WORK ORDER
There is one span to output from the data below: the lines starting at the line with "# Side-chain substitutions" and ending at the line with "In silico complex, binder". Output it exactly, ends included, nothing more.

DATA EXTRACTS
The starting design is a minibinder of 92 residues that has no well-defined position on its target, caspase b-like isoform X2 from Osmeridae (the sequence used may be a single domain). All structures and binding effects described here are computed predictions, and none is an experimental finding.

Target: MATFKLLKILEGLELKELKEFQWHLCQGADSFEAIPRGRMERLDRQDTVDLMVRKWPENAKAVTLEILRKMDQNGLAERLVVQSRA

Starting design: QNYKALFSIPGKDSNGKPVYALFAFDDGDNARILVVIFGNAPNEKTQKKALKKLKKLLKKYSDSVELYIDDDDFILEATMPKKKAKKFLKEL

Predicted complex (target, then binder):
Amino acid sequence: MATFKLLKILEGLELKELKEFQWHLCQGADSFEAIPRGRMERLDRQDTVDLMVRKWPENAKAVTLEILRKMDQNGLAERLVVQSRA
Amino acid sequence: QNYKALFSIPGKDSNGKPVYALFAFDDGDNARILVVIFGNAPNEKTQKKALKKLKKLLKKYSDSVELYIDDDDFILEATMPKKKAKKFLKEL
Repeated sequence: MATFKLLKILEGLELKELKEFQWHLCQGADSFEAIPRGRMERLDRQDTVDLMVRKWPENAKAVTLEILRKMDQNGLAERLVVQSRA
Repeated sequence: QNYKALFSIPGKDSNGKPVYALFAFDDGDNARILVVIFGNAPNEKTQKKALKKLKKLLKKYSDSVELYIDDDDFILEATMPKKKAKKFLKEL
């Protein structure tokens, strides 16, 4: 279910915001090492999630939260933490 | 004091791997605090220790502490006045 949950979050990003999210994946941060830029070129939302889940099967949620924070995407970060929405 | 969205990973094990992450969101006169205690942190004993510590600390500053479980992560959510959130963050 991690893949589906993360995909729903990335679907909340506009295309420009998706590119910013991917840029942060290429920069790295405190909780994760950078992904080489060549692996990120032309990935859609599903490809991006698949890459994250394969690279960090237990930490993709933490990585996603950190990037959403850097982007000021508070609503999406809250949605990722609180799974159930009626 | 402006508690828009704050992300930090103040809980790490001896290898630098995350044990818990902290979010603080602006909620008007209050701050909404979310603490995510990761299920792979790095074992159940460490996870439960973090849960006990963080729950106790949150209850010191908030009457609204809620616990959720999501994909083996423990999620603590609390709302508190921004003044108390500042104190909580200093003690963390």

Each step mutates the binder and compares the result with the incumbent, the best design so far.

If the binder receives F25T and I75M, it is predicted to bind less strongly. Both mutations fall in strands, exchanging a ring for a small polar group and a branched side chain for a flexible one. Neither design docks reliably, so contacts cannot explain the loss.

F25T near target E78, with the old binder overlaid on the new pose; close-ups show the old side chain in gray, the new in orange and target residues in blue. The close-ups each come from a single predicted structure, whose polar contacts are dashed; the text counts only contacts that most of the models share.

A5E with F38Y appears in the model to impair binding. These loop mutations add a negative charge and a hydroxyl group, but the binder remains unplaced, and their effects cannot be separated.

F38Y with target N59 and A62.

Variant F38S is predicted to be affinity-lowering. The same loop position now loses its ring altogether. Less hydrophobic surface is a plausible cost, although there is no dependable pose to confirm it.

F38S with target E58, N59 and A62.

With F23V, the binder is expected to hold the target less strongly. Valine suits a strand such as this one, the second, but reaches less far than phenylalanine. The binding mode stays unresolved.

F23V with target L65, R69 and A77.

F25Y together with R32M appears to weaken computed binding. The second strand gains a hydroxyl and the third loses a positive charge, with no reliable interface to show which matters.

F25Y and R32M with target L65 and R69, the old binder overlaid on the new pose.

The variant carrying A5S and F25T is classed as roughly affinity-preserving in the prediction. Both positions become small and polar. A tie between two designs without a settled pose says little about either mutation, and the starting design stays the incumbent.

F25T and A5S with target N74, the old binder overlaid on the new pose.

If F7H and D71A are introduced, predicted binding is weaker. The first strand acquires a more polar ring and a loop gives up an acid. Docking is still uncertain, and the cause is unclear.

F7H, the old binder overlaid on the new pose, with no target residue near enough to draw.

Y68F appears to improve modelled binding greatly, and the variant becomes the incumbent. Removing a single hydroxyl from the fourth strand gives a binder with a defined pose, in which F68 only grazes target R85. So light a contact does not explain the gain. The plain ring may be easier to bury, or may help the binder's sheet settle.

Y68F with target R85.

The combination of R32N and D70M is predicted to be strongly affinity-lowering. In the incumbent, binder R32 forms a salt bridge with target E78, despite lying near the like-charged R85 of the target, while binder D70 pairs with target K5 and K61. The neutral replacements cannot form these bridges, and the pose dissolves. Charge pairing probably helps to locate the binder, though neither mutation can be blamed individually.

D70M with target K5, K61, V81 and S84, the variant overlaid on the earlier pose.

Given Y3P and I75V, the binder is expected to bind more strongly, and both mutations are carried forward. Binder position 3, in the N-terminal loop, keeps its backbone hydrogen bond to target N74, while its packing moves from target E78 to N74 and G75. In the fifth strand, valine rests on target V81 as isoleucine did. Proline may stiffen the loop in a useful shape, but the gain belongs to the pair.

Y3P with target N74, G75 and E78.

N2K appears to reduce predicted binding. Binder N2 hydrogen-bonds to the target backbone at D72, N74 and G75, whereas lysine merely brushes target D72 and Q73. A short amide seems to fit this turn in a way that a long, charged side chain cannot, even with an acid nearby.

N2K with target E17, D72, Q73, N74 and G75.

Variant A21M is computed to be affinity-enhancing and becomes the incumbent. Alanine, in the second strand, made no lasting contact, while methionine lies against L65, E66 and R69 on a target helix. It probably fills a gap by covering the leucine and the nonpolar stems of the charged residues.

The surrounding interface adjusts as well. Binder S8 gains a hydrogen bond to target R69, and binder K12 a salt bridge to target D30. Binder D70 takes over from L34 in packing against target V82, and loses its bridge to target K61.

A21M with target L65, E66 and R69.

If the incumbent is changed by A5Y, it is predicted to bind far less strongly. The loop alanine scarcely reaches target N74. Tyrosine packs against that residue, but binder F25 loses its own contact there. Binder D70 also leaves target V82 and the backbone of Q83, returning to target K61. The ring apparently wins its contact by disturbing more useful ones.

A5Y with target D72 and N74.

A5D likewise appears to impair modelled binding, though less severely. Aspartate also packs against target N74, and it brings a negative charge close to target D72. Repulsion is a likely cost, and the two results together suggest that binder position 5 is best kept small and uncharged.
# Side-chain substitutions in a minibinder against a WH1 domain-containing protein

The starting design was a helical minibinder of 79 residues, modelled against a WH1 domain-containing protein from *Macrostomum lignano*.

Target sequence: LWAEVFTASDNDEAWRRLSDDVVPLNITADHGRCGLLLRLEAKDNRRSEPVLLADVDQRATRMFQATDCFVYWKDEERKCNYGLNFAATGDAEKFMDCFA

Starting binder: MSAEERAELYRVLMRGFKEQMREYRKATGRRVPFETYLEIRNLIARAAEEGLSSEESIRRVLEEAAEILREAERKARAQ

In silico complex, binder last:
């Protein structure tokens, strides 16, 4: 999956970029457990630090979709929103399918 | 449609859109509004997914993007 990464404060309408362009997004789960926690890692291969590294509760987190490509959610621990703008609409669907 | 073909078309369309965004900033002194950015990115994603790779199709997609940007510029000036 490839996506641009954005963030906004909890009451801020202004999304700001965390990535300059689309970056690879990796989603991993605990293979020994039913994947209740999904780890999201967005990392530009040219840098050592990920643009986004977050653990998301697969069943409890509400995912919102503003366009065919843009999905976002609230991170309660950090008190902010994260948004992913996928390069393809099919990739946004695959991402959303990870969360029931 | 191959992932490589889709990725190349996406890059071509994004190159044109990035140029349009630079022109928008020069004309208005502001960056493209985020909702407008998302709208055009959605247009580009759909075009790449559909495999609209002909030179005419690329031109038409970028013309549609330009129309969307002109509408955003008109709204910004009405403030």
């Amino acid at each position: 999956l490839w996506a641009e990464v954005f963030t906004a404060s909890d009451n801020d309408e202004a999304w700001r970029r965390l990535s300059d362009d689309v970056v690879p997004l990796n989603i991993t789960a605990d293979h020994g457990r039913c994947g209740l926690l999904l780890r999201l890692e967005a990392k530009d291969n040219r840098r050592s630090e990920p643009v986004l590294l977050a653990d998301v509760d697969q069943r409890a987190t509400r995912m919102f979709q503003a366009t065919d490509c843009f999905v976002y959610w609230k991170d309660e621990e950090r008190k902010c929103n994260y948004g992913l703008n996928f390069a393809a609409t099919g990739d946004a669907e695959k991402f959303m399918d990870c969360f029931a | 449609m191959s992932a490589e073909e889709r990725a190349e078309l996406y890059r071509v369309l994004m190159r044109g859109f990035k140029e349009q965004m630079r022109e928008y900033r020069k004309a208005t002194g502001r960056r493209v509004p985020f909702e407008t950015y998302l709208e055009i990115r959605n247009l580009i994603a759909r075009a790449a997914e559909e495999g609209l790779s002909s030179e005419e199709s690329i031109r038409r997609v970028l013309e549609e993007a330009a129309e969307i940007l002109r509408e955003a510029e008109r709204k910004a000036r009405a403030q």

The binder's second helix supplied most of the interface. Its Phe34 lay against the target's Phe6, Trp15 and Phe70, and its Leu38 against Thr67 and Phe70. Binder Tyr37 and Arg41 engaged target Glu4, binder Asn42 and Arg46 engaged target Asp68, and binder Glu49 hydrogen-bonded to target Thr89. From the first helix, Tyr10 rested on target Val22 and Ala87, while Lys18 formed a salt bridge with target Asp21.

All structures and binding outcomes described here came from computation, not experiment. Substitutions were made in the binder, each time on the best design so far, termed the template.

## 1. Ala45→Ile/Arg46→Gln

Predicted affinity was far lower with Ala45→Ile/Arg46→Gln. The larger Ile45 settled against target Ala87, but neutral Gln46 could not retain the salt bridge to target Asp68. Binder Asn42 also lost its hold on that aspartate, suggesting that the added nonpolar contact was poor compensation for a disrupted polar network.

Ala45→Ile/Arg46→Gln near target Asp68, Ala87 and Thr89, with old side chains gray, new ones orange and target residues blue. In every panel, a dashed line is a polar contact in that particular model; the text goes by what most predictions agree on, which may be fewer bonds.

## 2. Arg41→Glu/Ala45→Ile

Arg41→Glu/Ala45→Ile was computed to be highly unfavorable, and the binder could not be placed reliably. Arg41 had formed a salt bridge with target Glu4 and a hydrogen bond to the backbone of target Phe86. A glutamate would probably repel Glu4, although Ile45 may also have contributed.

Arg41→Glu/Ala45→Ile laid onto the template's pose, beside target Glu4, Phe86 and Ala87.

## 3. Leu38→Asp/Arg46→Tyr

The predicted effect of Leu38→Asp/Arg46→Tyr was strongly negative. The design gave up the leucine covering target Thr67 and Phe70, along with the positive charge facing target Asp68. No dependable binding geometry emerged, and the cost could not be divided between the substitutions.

RESPONSE BELOW
# Side-chain substitutions in a minibinder against a WH1 domain-containing protein

The starting design was a helical minibinder of 79 residues, modelled against a WH1 domain-containing protein from *Macrostomum lignano*.

Target sequence: LWAEVFTASDNDEAWRRLSDDVVPLNITADHGRCGLLLRLEAKDNRRSEPVLLADVDQRATRMFQATDCFVYWKDEERKCNYGLNFAATGDAEKFMDCFA

Starting binder: MSAEERAELYRVLMRGFKEQMREYRKATGRRVPFETYLEIRNLIARAAEEGLSSEESIRRVLEEAAEILREAERKARAQ

In silico complex, binder last:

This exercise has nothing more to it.